2-13-16

Weather: Cold for a few more days.

Trail conditions: Good.

Got the bar open by 1pm yesterday, Thanks Ron Weiner from White Pine for coming to my rescue. Despite internet rumors, we did not burn to the ground, we only had a little smoke coming up from the crawl space.

Riders have been reporting very good conditions out there, except trail 8 coming from Ironwood. Everything else has been good that I have heard of.

The DNR told me to contact Michigan Snowmobile Association (MSA) to report bad trail conditions. At times there are reasons for bad trails, extra heavy traffic, warm temps, breakdowns, ect……. But if you continue to see bad conditions do all of us a favor, take the time to contact MSA. Don’t be sarcastic, just be honest, but please take the time to contact them. Especially if you are a business in the area, listen to the people that come to your place, and encourage them to take the time to contact MSA to help us all. http://www.msasnow.org/contact-us/

Snowball Cancer shirts are on Sale again. Click here.

Nick is doing a fun ride today starting at the Bay Bar at 9am EST and making a few stops along the way. They will be back at the Bar around 6pm.

ride 1: https://www.facebook.com/events/961948153890266/
ride 2: https://www.facebook.com/events/523800124461630/
ride 3: https://www.facebook.com/events/192790867742739/
Final stop: https://www.facebook.com/events/1103708046327085/

This Saturday and Sunday is Free Fishing weekend in Michigan.

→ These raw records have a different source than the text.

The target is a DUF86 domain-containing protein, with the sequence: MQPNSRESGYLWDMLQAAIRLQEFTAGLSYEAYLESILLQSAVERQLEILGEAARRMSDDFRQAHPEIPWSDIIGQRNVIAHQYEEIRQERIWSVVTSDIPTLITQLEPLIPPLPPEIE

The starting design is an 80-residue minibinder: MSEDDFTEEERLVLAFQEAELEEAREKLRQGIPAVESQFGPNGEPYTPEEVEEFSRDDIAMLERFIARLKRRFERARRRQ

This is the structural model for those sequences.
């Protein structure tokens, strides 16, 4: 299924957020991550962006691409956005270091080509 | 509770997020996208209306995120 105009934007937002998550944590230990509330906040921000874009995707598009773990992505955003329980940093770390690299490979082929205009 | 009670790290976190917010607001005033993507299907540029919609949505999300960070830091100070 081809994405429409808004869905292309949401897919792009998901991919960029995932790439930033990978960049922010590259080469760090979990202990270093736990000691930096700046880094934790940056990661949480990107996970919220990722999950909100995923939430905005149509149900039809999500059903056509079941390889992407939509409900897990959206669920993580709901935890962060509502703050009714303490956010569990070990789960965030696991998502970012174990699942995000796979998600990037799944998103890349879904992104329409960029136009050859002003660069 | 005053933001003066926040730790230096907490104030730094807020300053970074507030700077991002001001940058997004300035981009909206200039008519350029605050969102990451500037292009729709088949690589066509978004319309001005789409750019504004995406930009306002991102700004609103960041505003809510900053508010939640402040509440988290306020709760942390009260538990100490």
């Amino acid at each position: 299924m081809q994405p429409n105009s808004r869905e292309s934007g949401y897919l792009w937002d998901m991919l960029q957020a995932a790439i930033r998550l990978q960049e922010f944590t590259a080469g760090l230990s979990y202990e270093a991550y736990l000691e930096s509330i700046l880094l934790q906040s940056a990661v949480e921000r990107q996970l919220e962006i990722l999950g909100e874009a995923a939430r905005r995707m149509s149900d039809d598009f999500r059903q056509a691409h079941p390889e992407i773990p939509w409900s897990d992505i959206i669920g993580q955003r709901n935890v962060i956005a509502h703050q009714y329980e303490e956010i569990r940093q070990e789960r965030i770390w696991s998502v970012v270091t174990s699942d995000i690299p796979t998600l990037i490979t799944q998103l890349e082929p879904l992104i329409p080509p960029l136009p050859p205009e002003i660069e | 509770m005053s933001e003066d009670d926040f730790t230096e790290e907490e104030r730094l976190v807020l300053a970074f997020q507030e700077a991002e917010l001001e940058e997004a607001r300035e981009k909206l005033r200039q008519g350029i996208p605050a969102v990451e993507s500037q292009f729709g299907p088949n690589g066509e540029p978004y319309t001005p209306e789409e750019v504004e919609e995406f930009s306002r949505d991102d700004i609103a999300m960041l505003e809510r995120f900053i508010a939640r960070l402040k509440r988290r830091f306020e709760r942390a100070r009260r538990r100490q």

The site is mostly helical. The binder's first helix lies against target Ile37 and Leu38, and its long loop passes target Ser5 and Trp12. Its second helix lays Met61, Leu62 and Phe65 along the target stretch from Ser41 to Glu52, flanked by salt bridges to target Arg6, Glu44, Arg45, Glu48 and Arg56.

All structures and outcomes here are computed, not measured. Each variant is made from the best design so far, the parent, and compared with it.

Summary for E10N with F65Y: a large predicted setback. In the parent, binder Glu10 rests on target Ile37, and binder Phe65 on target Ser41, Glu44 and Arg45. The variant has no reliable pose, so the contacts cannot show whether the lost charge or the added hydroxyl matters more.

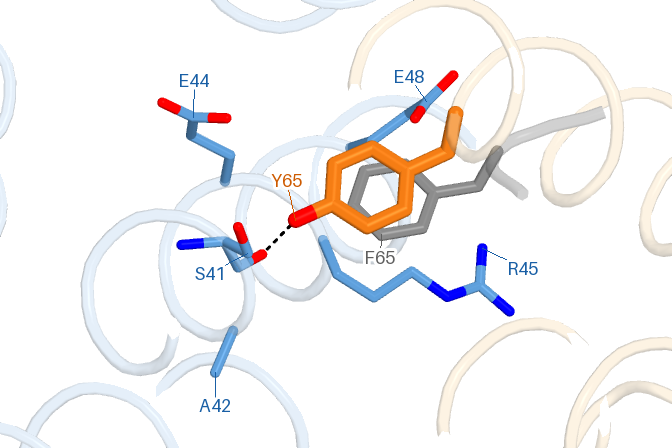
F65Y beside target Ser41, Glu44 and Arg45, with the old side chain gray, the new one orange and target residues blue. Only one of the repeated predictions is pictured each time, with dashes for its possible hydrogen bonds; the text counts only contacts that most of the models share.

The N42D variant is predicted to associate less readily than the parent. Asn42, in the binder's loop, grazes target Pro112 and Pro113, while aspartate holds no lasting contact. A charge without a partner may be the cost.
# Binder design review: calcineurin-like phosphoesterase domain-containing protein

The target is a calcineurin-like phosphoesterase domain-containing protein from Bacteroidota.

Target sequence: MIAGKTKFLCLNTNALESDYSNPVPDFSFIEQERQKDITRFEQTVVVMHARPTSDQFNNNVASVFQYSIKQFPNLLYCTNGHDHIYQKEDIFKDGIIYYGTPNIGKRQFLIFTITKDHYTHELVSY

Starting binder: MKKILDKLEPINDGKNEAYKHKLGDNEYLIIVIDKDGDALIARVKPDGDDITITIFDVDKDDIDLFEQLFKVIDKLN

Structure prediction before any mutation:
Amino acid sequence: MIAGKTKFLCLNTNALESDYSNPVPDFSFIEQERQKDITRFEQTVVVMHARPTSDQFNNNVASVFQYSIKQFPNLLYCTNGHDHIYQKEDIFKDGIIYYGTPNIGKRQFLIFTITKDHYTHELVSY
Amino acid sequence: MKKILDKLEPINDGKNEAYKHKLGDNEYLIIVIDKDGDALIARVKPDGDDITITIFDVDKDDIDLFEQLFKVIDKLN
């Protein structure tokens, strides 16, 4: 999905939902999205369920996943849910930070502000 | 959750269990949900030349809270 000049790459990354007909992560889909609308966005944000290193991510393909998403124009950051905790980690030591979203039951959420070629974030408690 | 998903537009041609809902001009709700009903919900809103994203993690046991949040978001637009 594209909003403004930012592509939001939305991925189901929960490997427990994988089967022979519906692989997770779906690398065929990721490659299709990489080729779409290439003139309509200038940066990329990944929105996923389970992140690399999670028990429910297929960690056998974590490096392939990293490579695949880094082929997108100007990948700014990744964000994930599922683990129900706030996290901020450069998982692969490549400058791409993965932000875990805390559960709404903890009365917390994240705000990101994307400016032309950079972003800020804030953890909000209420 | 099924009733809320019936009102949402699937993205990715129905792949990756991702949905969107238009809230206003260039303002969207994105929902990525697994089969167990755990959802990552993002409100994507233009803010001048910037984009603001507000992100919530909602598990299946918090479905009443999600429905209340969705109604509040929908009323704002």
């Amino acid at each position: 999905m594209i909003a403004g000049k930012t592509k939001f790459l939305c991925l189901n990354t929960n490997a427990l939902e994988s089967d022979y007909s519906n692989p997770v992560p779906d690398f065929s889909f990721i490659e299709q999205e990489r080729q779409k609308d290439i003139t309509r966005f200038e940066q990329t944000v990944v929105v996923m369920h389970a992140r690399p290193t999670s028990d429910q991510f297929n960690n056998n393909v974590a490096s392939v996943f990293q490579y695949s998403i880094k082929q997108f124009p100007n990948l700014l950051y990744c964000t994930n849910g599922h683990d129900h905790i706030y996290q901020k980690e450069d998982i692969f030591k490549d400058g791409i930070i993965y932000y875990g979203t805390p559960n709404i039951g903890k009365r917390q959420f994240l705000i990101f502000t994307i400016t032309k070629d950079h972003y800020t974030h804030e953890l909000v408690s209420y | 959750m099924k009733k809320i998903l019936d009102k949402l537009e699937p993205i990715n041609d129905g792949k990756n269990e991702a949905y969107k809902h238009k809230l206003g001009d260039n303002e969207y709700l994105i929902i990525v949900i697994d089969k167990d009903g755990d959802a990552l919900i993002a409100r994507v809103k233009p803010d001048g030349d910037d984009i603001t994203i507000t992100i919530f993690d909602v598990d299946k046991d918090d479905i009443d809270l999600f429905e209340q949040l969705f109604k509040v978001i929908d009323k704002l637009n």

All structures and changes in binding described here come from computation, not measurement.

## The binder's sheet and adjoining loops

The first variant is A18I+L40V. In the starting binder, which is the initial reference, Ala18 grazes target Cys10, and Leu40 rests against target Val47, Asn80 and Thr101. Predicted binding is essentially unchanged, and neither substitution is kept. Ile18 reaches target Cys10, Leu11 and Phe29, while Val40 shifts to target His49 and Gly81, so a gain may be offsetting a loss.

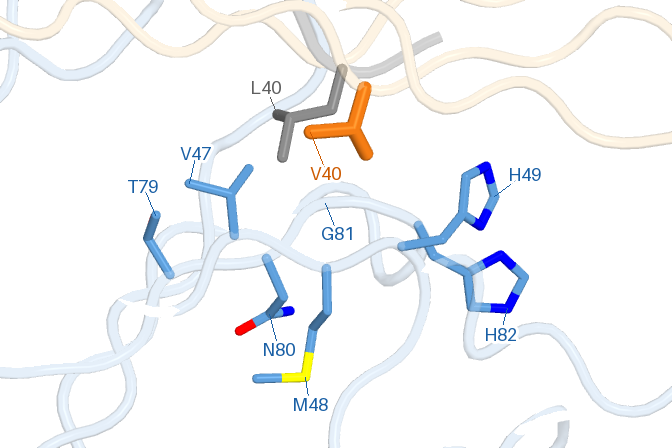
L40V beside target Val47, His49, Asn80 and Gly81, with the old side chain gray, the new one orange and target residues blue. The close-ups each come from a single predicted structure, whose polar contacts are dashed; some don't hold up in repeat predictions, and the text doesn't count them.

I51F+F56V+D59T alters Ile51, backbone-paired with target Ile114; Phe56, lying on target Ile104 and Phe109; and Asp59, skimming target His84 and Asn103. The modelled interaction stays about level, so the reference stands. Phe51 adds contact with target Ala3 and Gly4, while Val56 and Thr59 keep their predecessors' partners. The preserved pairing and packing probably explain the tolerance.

A man was having premature ejaculation problems so he went to the doctor. The doctor said, “When you feel like you are getting ready to ejaculate, try startling yourself.” That same day the man went to the store and bought himself a starter pistol and ran home to his wife. That night the two were having sex and found themselves in the 69 position. The man felt the urge to ejaculate and fired the starter pistol. The next day he went back to the doctor who asked how it went. The man answered, “Not well. When I fired the pistol, my wife pooped on my face, bit three inches off my penis, and my neighbor came out of the closet with his hands in the air.”